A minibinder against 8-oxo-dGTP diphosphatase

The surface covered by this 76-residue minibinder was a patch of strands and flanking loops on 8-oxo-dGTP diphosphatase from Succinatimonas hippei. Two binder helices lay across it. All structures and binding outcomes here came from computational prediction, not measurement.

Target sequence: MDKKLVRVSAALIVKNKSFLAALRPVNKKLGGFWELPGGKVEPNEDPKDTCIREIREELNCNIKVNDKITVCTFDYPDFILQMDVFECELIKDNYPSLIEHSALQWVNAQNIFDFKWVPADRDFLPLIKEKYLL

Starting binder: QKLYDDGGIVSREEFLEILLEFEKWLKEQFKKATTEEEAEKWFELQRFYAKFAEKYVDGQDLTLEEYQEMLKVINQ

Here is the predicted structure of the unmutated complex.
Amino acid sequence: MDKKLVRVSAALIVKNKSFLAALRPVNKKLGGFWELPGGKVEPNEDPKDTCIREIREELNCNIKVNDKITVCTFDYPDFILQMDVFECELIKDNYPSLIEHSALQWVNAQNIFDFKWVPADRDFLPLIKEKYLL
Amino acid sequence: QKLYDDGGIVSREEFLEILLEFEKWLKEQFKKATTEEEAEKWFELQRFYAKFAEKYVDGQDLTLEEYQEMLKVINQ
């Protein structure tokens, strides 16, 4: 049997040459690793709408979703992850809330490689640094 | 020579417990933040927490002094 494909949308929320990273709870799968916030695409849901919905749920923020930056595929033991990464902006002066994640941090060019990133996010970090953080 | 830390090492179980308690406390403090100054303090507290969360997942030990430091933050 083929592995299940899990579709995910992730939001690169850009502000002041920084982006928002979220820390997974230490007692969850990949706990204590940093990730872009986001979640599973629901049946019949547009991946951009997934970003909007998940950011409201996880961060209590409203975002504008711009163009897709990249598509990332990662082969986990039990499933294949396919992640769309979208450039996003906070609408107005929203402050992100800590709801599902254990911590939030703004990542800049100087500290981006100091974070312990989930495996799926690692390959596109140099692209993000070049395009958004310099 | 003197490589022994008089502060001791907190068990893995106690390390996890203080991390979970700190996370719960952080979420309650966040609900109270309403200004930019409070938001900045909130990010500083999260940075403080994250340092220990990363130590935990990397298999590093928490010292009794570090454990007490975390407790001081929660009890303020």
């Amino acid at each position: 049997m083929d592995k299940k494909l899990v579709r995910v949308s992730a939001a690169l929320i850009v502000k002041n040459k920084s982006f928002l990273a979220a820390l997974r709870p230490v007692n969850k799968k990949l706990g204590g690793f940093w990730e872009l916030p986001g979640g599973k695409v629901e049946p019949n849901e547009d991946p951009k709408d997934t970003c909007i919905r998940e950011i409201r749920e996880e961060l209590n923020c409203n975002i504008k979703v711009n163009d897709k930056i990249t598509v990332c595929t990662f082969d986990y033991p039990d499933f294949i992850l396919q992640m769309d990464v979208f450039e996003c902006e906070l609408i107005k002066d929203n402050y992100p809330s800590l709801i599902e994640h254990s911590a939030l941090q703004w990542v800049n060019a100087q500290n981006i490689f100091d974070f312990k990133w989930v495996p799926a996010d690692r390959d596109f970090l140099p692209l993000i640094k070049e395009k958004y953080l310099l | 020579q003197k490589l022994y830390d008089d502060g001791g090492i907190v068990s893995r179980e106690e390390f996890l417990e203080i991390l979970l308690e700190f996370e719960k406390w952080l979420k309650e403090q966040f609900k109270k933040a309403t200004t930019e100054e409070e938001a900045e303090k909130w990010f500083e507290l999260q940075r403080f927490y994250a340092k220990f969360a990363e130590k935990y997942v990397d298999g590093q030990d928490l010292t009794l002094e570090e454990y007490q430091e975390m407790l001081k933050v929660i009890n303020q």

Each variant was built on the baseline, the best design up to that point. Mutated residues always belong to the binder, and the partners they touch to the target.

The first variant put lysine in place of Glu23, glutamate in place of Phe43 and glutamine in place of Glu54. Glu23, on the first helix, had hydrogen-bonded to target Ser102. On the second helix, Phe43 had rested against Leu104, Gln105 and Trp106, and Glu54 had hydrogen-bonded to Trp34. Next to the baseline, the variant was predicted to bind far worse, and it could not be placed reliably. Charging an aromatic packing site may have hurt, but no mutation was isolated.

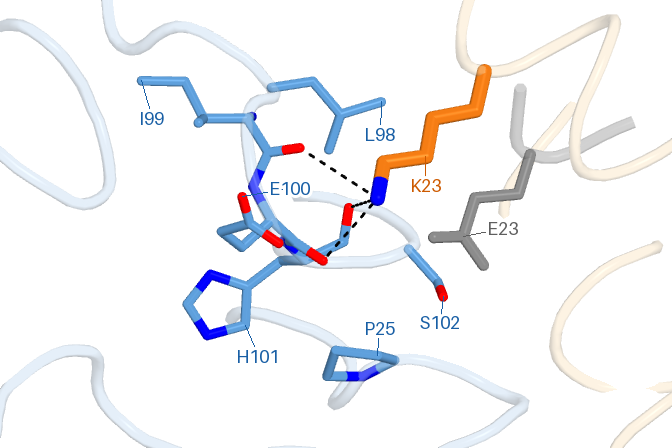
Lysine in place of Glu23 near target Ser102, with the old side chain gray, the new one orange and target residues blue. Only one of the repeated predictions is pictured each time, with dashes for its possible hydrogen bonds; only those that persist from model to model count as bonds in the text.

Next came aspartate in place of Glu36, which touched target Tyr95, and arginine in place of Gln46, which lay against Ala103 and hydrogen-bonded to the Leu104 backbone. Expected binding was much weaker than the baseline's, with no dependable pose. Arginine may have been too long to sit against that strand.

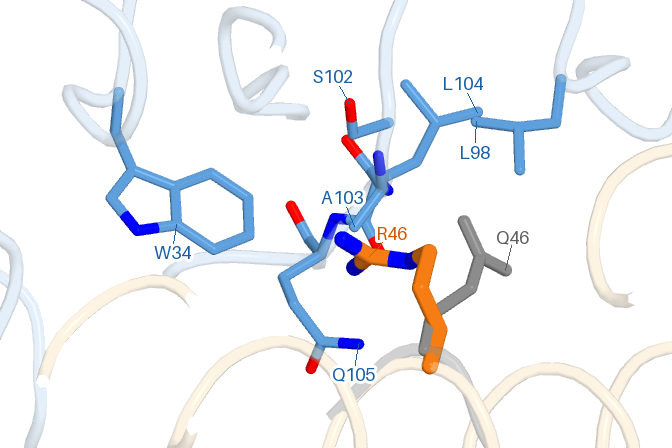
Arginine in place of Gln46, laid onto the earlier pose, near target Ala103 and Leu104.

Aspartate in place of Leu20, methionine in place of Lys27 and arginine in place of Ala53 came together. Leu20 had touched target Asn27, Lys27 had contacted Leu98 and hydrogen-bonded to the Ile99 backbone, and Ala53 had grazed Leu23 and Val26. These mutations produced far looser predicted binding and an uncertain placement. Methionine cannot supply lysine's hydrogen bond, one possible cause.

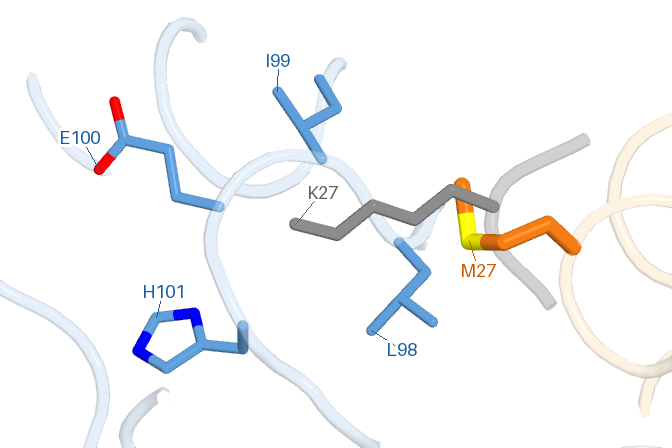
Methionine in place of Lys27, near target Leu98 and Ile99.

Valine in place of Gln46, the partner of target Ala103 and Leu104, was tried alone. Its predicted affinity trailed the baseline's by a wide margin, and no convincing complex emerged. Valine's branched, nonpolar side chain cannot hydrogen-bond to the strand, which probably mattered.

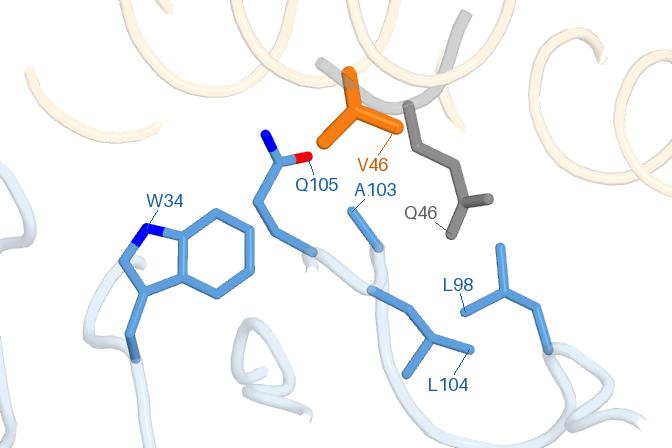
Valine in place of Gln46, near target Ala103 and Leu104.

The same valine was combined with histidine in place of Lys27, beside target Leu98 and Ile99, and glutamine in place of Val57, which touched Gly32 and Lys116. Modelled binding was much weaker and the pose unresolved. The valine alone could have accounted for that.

◆ ◆ ◆ ◆

Only the text of the material belongs in your copy, which must match the original exactly.

A minibinder against 8-oxo-dGTP diphosphatase

The surface covered by this 76-residue minibinder was a patch of strands and flanking loops on 8-oxo-dGTP diphosphatase from Succinatimonas hippei. Two binder helices lay across it. All structures and binding outcomes here came from computational prediction, not measurement.

Target sequence: MDKKLVRVSAALIVKNKSFLAALRPVNKKLGGFWELPGGKVEPNEDPKDTCIREIREELNCNIKVNDKITVCTFDYPDFILQMDVFECELIKDNYPSLIEHSALQWVNAQNIFDFKWVPADRDFLPLIKEKYLL

Starting binder: QKLYDDGGIVSREEFLEILLEFEKWLKEQFKKATTEEEAEKWFELQRFYAKFAEKYVDGQDLTLEEYQEMLKVINQ

Here is the predicted structure of the unmutated complex.
Amino acid sequence: MDKKLVRVSAALIVKNKSFLAALRPVNKKLGGFWELPGGKVEPNEDPKDTCIREIREELNCNIKVNDKITVCTFDYPDFILQMDVFECELIKDNYPSLIEHSALQWVNAQNIFDFKWVPADRDFLPLIKEKYLL
Amino acid sequence: QKLYDDGGIVSREEFLEILLEFEKWLKEQFKKATTEEEAEKWFELQRFYAKFAEKYVDGQDLTLEEYQEMLKVINQ
């Protein structure tokens, strides 16, 4: 049997040459690793709408979703992850809330490689640094 | 020579417990933040927490002094 494909949308929320990273709870799968916030695409849901919905749920923020930056595929033991990464902006002066994640941090060019990133996010970090953080 | 830390090492179980308690406390403090100054303090507290969360997942030990430091933050 083929592995299940899990579709995910992730939001690169850009502000002041920084982006928002979220820390997974230490007692969850990949706990204590940093990730872009986001979640599973629901049946019949547009991946951009997934970003909007998940950011409201996880961060209590409203975002504008711009163009897709990249598509990332990662082969986990039990499933294949396919992640769309979208450039996003906070609408107005929203402050992100800590709801599902254990911590939030703004990542800049100087500290981006100091974070312990989930495996799926690692390959596109140099692209993000070049395009958004310099 | 003197490589022994008089502060001791907190068990893995106690390390996890203080991390979970700190996370719960952080979420309650966040609900109270309403200004930019409070938001900045909130990010500083999260940075403080994250340092220990990363130590935990990397298999590093928490010292009794570090454990007490975390407790001081929660009890303020």
């Amino acid at each position: 049997m083929d592995k299940k494909l899990v579709r995910v949308s992730a939001a690169l929320i850009v502000k002041n040459k920084s982006f928002l990273a979220a820390l997974r709870p230490v007692n969850k799968k990949l706990g204590g690793f940093w990730e872009l916030p986001g979640g599973k695409v629901e049946p019949n849901e547009d991946p951009k709408d997934t970003c909007i919905r998940e950011i409201r749920e996880e961060l209590n923020c409203n975002i504008k979703v711009n163009d897709k930056i990249t598509v990332c595929t990662f082969d986990y033991p039990d499933f294949i992850l396919q992640m769309d990464v979208f450039e996003c902006e906070l609408i107005k002066d929203n402050y992100p809330s800590l709801i599902e994640h254990s911590a939030l941090q703004w990542v800049n060019a100087q500290n981006i490689f100091d974070f312990k990133w989930v495996p799926a996010d690692r390959d596109f970090l140099p692209l993000i640094k070049e395009k958004y953080l310099l | 020579q003197k490589l022994y830390d008089d502060g001791g090492i907190v068990s893995r179980e106690e390390f996890l417990e203080i991390l979970l308690e700190f996370e719960k406390w952080l979420k309650e403090q966040f609900k109270k933040a309403t200004t930019e100054e409070e938001a900045e303090k909130w990010f500083e507290l999260q940075r403080f927490y994250a340092k220990f969360a990363e130590k935990y997942v990397d298999g590093q030990d928490l010292t009794l002094e570090e454990y007490q430091e975390m407790l001081k933050v929660i009890n303020q």

Each variant was built on the baseline, the best design up to that point. Mutated residues always belong to the binder, and the partners they touch to the target.

The first variant put lysine in place of Glu23, glutamate in place of Phe43 and glutamine in place of Glu54. Glu23, on the first helix, had hydrogen-bonded to target Ser102. On the second helix, Phe43 had rested against Leu104, Gln105 and Trp106, and Glu54 had hydrogen-bonded to Trp34. Next to the baseline, the variant was predicted to bind far worse, and it could not be placed reliably. Charging an aromatic packing site may have hurt, but no mutation was isolated.

Lysine in place of Glu23 near target Ser102, with the old side chain gray, the new one orange and target residues blue. Only one of the repeated predictions is pictured each time, with dashes for its possible hydrogen bonds; only those that persist from model to model count as bonds in the text.

Next came aspartate in place of Glu36, which touched target Tyr95, and arginine in place of Gln46, which lay against Ala103 and hydrogen-bonded to the Leu104 backbone. Expected binding was much weaker than the baseline's, with no dependable pose. Arginine may have been too long to sit against that strand.

Arginine in place of Gln46, laid onto the earlier pose, near target Ala103 and Leu104.

Aspartate in place of Leu20, methionine in place of Lys27 and arginine in place of Ala53 came together. Leu20 had touched target Asn27, Lys27 had contacted Leu98 and hydrogen-bonded to the Ile99 backbone, and Ala53 had grazed Leu23 and Val26. These mutations produced far looser predicted binding and an uncertain placement. Methionine cannot supply lysine's hydrogen bond, one possible cause.

Methionine in place of Lys27, near target Leu98 and Ile99.

Valine in place of Gln46, the partner of target Ala103 and Leu104, was tried alone. Its predicted affinity trailed the baseline's by a wide margin, and no convincing complex emerged. Valine's branched, nonpolar side chain cannot hydrogen-bond to the strand, which probably mattered.

Valine in place of Gln46, near target Ala103 and Leu104.

The same valine was combined with histidine in place of Lys27, beside target Leu98 and Ile99, and glutamine in place of Val57, which touched Gly32 and Lys116. Modelled binding was much weaker and the pose unresolved. The valine alone could have accounted for that.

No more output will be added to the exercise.